* [Task instructions] The material below is to be copied exactly from the line with "Lys28Asp with target Asp27, Glu28 and Gln30." up to and including the line with "## Asp32Glu", with nothing else kept and no pictures.

= = = = = = =

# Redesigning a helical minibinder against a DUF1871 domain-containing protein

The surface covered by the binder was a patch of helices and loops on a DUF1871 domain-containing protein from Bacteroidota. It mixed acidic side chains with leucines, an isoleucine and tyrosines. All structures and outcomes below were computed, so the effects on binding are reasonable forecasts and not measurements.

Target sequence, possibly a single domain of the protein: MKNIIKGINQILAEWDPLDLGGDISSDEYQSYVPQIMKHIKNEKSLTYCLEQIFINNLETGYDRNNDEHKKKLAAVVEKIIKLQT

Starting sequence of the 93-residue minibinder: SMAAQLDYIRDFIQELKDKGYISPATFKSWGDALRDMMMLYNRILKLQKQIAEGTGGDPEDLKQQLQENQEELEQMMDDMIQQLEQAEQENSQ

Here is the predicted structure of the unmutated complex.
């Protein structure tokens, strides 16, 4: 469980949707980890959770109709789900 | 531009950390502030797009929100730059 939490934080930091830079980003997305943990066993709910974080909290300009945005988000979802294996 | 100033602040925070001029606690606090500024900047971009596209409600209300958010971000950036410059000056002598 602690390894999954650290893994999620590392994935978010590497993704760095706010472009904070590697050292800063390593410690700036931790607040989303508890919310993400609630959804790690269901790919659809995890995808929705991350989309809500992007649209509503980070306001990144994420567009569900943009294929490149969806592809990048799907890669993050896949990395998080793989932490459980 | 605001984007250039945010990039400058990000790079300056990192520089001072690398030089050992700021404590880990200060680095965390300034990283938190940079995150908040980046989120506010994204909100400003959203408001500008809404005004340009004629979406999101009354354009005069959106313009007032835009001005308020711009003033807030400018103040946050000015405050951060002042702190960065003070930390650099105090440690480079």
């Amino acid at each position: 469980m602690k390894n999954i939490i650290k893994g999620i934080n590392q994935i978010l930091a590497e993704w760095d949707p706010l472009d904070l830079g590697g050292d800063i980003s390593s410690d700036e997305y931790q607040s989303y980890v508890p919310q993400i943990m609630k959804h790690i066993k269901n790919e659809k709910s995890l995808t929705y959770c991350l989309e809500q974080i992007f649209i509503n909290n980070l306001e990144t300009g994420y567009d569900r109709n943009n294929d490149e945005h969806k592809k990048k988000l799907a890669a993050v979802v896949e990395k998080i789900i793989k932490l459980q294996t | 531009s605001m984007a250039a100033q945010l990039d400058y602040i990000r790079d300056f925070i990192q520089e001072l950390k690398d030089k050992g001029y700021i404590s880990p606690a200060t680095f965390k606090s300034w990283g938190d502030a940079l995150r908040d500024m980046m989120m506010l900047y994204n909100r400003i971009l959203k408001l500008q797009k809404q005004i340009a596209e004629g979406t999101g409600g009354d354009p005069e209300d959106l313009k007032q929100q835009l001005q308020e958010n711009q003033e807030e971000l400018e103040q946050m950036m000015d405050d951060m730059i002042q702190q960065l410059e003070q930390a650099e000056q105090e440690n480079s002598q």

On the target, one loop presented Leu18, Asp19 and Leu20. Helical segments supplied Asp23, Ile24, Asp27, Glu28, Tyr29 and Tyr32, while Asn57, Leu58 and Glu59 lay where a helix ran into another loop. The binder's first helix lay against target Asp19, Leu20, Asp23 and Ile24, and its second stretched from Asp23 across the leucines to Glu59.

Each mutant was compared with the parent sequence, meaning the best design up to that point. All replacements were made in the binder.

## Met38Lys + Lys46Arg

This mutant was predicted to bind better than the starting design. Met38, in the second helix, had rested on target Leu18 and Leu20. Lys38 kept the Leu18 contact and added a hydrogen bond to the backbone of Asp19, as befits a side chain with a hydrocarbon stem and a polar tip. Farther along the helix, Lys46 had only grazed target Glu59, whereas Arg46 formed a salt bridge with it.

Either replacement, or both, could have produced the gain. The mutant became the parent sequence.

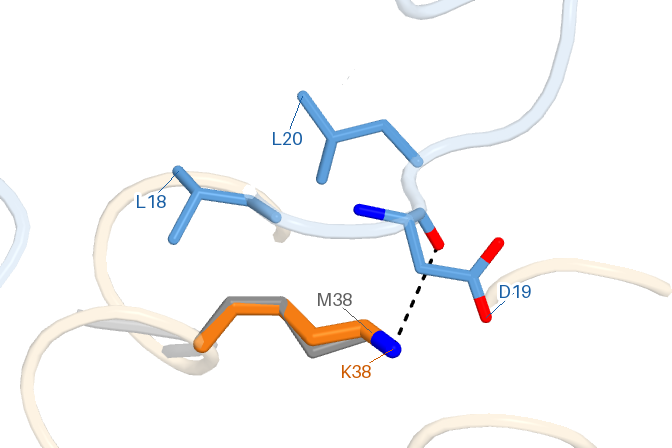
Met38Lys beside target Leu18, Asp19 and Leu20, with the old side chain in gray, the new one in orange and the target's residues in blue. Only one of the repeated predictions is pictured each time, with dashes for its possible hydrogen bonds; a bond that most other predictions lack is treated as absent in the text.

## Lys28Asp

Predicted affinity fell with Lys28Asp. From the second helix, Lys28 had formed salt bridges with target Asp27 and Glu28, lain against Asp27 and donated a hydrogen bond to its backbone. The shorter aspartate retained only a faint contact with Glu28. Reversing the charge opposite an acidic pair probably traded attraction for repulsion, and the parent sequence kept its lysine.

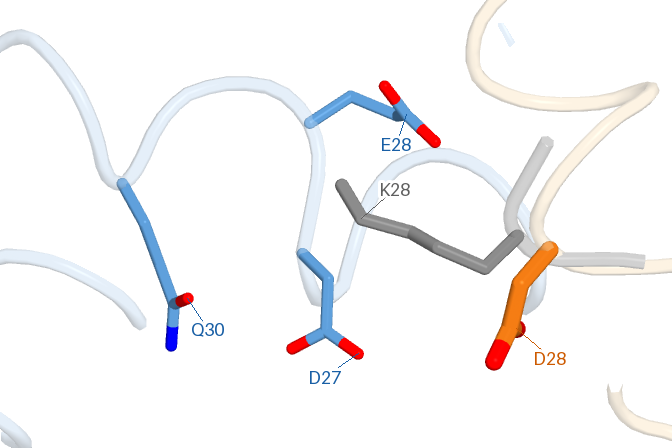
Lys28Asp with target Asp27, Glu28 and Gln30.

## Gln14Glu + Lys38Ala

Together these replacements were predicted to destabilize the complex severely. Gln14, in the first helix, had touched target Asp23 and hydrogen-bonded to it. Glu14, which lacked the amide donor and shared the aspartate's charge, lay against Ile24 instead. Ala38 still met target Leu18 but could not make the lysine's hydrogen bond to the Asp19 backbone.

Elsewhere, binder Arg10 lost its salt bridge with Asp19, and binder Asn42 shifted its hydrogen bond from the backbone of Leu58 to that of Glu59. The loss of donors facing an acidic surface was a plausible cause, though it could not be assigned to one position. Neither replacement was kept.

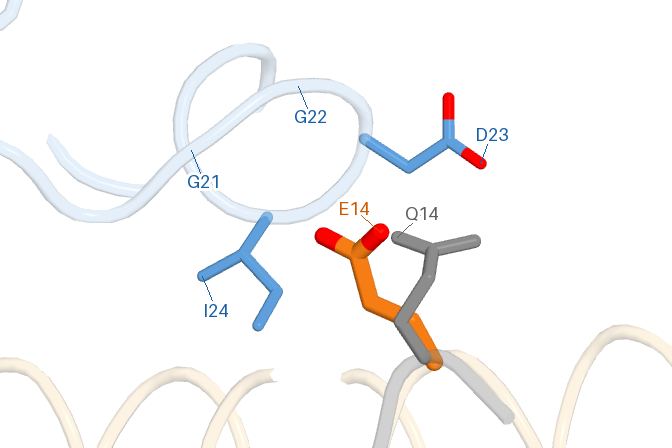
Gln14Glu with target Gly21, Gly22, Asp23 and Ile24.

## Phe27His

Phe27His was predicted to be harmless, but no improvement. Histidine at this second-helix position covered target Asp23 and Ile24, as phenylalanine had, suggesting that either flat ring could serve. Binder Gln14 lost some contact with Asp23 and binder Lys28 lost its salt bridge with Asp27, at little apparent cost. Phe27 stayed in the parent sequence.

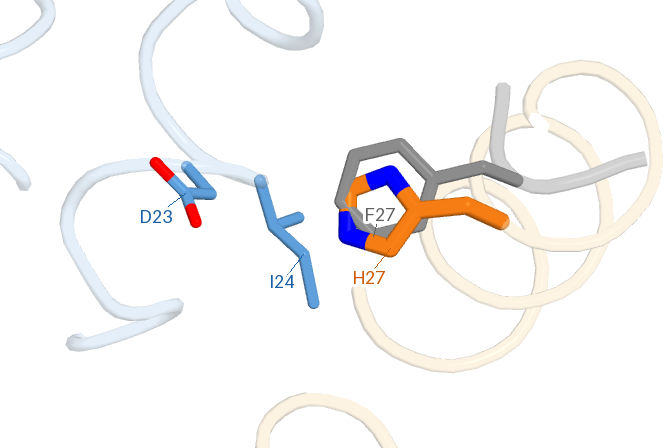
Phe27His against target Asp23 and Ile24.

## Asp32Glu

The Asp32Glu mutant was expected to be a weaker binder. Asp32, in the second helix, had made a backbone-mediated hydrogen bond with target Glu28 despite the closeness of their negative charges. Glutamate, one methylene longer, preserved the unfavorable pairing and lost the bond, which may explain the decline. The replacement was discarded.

= = = = = = =

* [Expected answer]
Lys28Asp with target Asp27, Glu28 and Gln30.

## Gln14Glu + Lys38Ala

Together these replacements were predicted to destabilize the complex severely. Gln14, in the first helix, had touched target Asp23 and hydrogen-bonded to it. Glu14, which lacked the amide donor and shared the aspartate's charge, lay against Ile24 instead. Ala38 still met target Leu18 but could not make the lysine's hydrogen bond to the Asp19 backbone.

Elsewhere, binder Arg10 lost its salt bridge with Asp19, and binder Asn42 shifted its hydrogen bond from the backbone of Leu58 to that of Glu59. The loss of donors facing an acidic surface was a plausible cause, though it could not be assigned to one position. Neither replacement was kept.

Gln14Glu with target Gly21, Gly22, Asp23 and Ile24.

## Phe27His

Phe27His was predicted to be harmless, but no improvement. Histidine at this second-helix position covered target Asp23 and Ile24, as phenylalanine had, suggesting that either flat ring could serve. Binder Gln14 lost some contact with Asp23 and binder Lys28 lost its salt bridge with Asp27, at little apparent cost. Phe27 stayed in the parent sequence.

Phe27His against target Asp23 and Ile24.

## Asp32Glu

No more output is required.